## ASSIGNED TASK:
The lines to return are those below that contain the word "MKTANQYIASFPENVQQMLQQLREAILQTAPNATEGISYAMPAYKLNGKPLVYFAGYKSHIGFYATPTGHEAFAPELAQYKQGKGSVQFPVNEPLPLDLIKRIVLFRVKENEANTSKSKKAKEEHIFDELSAPAQRALAEHNIVGVTQLSTFTEKEILSMHGIGKSSIPKIMALLNSHGLKFKG".

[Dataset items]
----
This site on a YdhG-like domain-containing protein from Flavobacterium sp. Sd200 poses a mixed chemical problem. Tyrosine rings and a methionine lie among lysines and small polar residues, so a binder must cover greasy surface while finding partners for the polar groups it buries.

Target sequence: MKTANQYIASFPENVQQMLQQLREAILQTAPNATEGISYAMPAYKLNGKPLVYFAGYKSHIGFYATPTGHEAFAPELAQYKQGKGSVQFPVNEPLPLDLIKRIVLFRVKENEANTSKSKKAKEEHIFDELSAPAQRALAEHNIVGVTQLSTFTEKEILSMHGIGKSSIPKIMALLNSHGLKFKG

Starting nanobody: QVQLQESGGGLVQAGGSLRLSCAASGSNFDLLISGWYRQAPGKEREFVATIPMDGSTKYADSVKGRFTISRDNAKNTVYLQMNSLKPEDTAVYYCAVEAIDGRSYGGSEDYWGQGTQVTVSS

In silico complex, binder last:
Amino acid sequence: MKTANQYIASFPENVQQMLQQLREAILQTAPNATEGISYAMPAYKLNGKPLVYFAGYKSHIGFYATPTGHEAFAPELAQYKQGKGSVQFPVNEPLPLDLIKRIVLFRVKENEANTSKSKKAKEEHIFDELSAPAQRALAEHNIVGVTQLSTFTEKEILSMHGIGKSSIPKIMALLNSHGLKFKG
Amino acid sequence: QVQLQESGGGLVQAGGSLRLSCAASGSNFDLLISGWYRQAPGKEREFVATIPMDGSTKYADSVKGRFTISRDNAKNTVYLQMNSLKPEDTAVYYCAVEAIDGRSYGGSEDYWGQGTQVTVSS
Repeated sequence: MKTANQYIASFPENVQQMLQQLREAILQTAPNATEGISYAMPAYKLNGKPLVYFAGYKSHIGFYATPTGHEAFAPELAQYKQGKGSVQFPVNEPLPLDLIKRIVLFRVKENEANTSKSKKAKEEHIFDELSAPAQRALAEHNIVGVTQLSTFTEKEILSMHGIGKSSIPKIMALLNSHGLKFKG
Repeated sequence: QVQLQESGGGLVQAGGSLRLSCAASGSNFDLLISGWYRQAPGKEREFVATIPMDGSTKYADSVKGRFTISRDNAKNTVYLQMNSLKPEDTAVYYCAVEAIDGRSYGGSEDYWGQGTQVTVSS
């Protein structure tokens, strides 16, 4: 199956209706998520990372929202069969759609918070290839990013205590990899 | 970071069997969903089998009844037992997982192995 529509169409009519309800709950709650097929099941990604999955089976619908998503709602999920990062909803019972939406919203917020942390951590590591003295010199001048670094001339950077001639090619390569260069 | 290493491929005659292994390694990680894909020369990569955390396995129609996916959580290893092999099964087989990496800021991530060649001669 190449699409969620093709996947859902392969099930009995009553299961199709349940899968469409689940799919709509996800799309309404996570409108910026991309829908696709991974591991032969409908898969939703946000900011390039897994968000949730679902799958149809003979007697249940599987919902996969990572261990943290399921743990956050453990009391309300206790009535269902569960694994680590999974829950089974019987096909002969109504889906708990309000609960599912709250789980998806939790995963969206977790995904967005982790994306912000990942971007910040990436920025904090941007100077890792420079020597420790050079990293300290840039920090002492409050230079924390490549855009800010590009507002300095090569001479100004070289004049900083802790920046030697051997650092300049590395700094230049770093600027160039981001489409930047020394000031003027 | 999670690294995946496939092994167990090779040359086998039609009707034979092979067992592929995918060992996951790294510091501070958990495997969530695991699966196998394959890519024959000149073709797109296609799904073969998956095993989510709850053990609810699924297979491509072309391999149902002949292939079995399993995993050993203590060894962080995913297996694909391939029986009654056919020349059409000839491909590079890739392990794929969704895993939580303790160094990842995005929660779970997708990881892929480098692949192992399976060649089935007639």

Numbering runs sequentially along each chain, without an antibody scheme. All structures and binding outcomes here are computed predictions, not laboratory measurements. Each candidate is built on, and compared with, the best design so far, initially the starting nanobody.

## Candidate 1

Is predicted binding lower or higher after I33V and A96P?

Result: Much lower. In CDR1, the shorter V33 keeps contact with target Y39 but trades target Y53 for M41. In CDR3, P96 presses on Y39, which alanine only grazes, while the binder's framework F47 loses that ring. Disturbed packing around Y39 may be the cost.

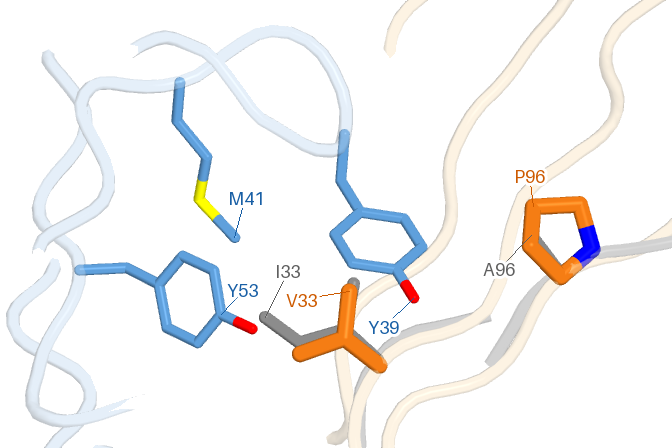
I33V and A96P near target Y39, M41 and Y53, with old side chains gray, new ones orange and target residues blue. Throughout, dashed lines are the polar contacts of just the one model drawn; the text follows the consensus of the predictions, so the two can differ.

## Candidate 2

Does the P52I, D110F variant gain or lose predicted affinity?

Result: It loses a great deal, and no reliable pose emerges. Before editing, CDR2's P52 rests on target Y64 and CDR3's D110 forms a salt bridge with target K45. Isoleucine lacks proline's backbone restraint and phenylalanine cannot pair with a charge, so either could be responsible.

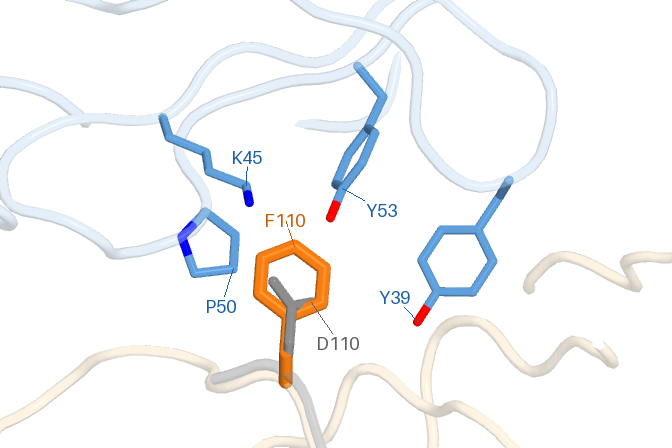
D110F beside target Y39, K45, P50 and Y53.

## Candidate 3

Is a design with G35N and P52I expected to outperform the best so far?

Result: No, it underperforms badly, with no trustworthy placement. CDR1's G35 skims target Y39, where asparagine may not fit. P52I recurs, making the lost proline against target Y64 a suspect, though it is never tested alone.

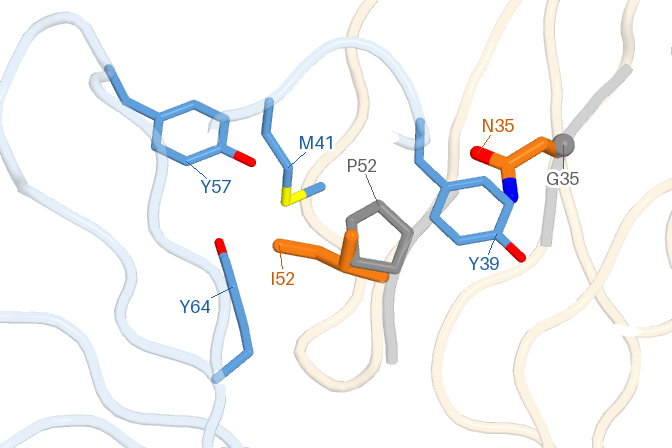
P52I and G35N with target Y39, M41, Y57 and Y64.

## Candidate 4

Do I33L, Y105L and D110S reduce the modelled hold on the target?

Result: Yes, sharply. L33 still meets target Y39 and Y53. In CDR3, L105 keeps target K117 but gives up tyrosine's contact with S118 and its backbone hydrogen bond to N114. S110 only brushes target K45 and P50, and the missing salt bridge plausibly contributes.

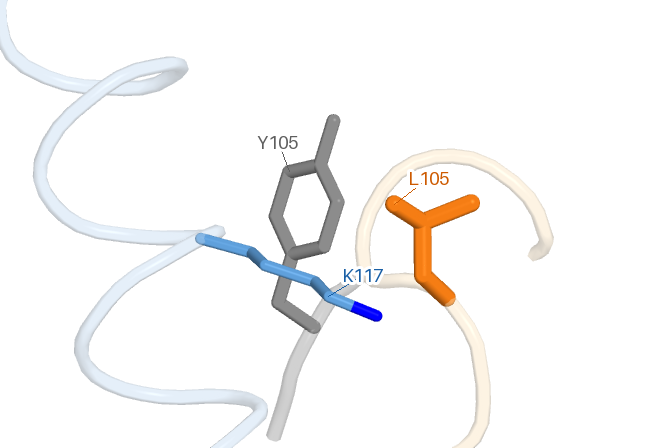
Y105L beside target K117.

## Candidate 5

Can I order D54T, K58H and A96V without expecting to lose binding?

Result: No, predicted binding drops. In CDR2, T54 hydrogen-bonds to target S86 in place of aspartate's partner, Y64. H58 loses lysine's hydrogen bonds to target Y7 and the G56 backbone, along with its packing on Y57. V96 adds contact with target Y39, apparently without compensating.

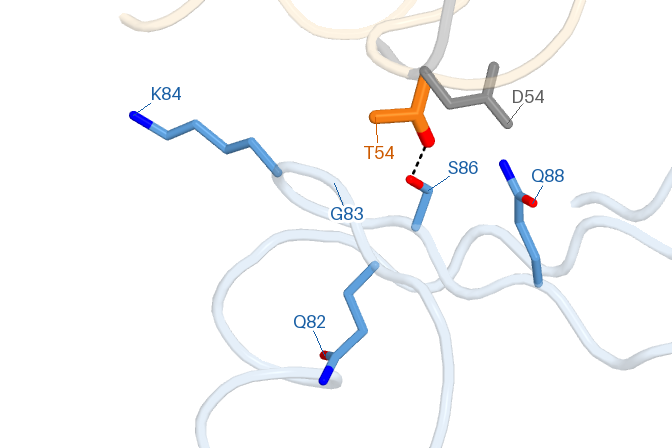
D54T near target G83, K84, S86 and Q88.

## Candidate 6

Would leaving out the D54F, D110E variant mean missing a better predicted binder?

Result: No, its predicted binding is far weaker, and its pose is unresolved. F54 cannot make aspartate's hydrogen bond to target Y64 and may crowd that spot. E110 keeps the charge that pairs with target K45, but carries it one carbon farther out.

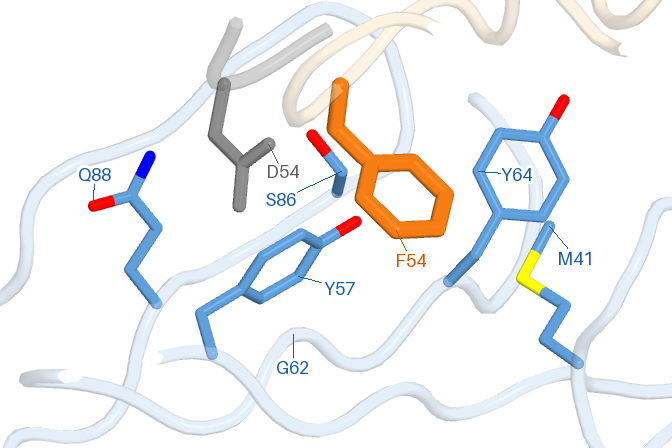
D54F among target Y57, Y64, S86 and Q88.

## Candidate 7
----
## TASK SOLUTION:
Target sequence: MKTANQYIASFPENVQQMLQQLREAILQTAPNATEGISYAMPAYKLNGKPLVYFAGYKSHIGFYATPTGHEAFAPELAQYKQGKGSVQFPVNEPLPLDLIKRIVLFRVKENEANTSKSKKAKEEHIFDELSAPAQRALAEHNIVGVTQLSTFTEKEILSMHGIGKSSIPKIMALLNSHGLKFKG
Amino acid sequence: MKTANQYIASFPENVQQMLQQLREAILQTAPNATEGISYAMPAYKLNGKPLVYFAGYKSHIGFYATPTGHEAFAPELAQYKQGKGSVQFPVNEPLPLDLIKRIVLFRVKENEANTSKSKKAKEEHIFDELSAPAQRALAEHNIVGVTQLSTFTEKEILSMHGIGKSSIPKIMALLNSHGLKFKG
Repeated sequence: MKTANQYIASFPENVQQMLQQLREAILQTAPNATEGISYAMPAYKLNGKPLVYFAGYKSHIGFYATPTGHEAFAPELAQYKQGKGSVQFPVNEPLPLDLIKRIVLFRVKENEANTSKSKKAKEEHIFDELSAPAQRALAEHNIVGVTQLSTFTEKEILSMHGIGKSSIPKIMALLNSHGLKFKG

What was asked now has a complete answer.